Under the old FAR, it was SBA with significant oversight authority over these 8(a) follow-on contract decisions. But much of that authority was dismantled by the RFO–both by the RFO’s: (1) addition of a new (quite-broad) exception to the “Once 8(a), Always 8(a)” Rule for any follow-on to an 8(a) contract that will be removed from the 8(a) Program as long as it will instead be solicited for HUBZone, SDVOSB, or WOSB competition or award; and (2) removal of the prior written SBA-approval requirements for such scenarios too.

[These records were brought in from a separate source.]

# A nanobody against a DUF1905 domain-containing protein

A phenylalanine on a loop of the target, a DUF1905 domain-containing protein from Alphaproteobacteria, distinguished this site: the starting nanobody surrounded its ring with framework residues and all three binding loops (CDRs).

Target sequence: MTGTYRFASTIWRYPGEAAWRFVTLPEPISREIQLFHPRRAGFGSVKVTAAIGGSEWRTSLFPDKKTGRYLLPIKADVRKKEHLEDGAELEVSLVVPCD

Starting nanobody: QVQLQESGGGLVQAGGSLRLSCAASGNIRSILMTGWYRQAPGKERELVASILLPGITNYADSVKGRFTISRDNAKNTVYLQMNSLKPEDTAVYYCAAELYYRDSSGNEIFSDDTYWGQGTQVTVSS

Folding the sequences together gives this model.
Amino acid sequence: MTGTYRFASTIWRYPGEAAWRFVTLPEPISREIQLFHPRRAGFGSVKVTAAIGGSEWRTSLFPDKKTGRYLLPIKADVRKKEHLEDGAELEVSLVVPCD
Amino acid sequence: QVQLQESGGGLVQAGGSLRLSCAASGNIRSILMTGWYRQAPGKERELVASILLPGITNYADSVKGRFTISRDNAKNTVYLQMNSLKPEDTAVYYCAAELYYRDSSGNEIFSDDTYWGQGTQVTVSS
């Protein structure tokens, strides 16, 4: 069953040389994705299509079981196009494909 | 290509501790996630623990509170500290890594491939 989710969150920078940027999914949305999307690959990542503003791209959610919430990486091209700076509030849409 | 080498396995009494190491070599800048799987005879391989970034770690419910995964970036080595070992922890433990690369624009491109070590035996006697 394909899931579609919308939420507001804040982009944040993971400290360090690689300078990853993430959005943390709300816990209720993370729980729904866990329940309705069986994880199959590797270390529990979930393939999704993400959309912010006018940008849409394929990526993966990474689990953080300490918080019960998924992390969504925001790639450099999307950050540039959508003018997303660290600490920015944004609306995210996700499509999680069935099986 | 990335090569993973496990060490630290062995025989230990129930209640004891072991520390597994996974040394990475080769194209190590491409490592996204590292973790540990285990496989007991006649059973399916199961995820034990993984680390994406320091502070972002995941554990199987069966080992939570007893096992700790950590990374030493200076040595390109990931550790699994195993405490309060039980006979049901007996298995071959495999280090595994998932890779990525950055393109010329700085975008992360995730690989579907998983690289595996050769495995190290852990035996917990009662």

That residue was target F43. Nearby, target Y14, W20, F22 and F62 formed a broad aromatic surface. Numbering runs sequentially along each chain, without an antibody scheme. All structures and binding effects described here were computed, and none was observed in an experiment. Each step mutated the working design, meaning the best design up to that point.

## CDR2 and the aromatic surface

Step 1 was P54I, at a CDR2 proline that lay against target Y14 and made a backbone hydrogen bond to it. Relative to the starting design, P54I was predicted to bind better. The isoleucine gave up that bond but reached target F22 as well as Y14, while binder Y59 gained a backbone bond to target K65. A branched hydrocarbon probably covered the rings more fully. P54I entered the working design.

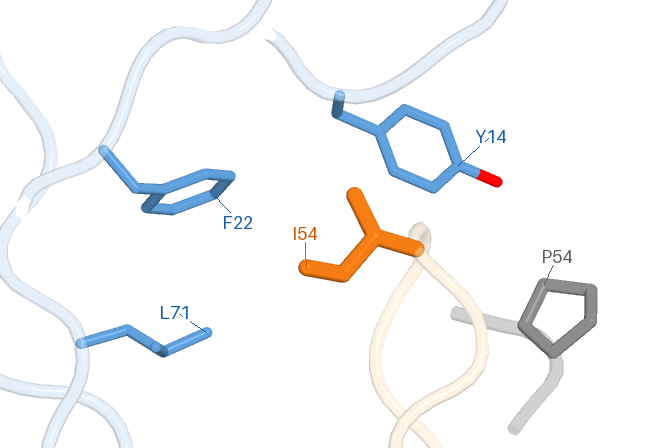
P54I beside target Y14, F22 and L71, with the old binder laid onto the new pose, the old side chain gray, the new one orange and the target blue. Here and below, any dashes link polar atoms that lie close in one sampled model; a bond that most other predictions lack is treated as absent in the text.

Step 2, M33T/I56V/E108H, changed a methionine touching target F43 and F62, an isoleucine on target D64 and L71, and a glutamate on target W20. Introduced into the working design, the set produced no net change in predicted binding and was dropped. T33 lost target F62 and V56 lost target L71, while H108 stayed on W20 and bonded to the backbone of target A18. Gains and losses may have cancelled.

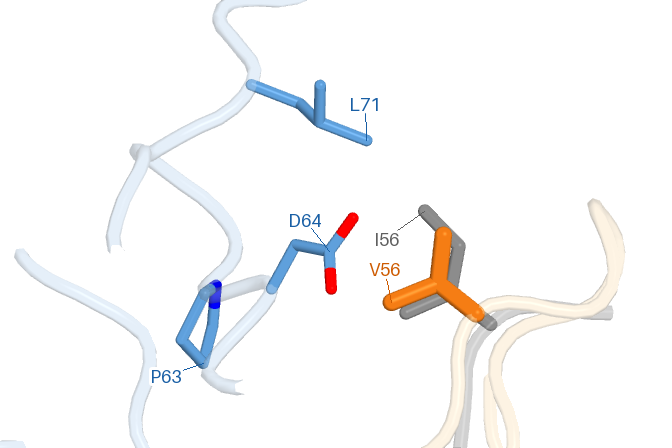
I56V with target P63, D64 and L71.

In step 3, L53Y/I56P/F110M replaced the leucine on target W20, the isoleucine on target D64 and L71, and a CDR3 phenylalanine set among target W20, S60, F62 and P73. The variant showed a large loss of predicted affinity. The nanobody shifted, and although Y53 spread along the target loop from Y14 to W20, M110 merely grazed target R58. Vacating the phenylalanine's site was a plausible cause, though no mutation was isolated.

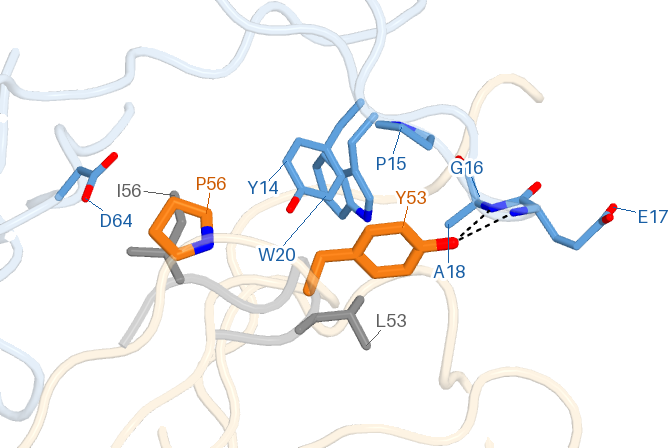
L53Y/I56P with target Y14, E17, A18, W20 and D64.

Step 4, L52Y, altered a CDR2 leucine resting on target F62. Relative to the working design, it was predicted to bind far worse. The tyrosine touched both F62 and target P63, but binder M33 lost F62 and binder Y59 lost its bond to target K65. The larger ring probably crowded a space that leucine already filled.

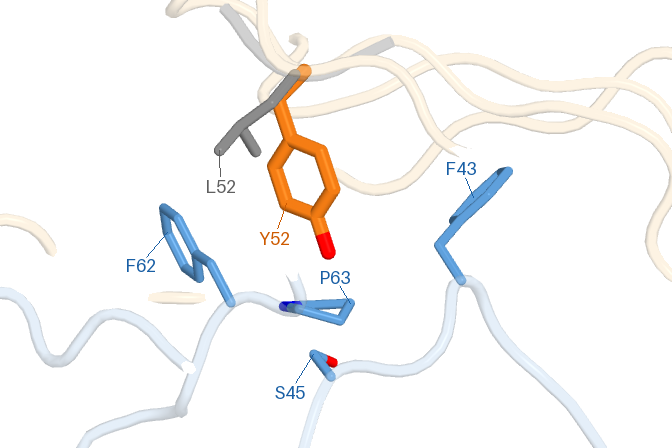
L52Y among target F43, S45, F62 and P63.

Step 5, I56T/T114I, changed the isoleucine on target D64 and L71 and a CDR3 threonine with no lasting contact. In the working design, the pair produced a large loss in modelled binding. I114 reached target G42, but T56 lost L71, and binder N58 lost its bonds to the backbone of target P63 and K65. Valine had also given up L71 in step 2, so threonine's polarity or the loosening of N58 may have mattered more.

While this RFO-added language, on its face, appears somewhat consistent with the old FAR’s and the SBA’s provisions: (1) requiring consideration of whether HUBZone, SDVOSB, and WOSB goals have been met; and (2) stating that release from 8(a) should only be allowed where the requirement will be re-solicited through one of these three SBA socioeconomic programs. But this exception added by the RFO actually packs a significant punch to SBA’s authority that was not part of the old FAR’s or SBA’s version of the rule.
Indeed, it essentially removes the need for SBA and eliminates SBA’s authority by removing SBA’s control over the subject follow-on contracting decisions. And in place of such SBA authority, consistent with a lot of general policy shifts we’ve seen in procurement law and procedure of late, it expands the contracting officer’s discretion and authority over how to best meet the agency’s needs and goals. And it further enforces the recent policy shift toward no SBA program receiving favor over another. What hasn’t changed, however, is the basic requirement to seek SBA’s prior approval of the release–and the relevant considerations and procedures for obtaining it–for situations where there is no mandatory source and the follow-on contract will not be solicited/awarded as a HUBZone, SDVOSB, or WOSB set-aside.
So, the SBA’s “Once 8(a), Always 8(a)” Rule remains in place. And it is unclear at this time exactly how the RFO’s replacement of the old FAR’s version of the rule with the new “Once 8(a), Always 8(a)–or HUBZone, SDVOSB, or WOSB” Rule will impact SBA’s retainment of the rule. It is also unclear whether and how enforcement of the rule–which has historically been through GAO or the Court of Federal Claims–will look moving forward, that is, if enforcement even remains a thing. But keep an eye out for future blogs on the subject, as we will continue to provide any relevant updates, cases, regulatory changes, etc., as we move forward under the RFO.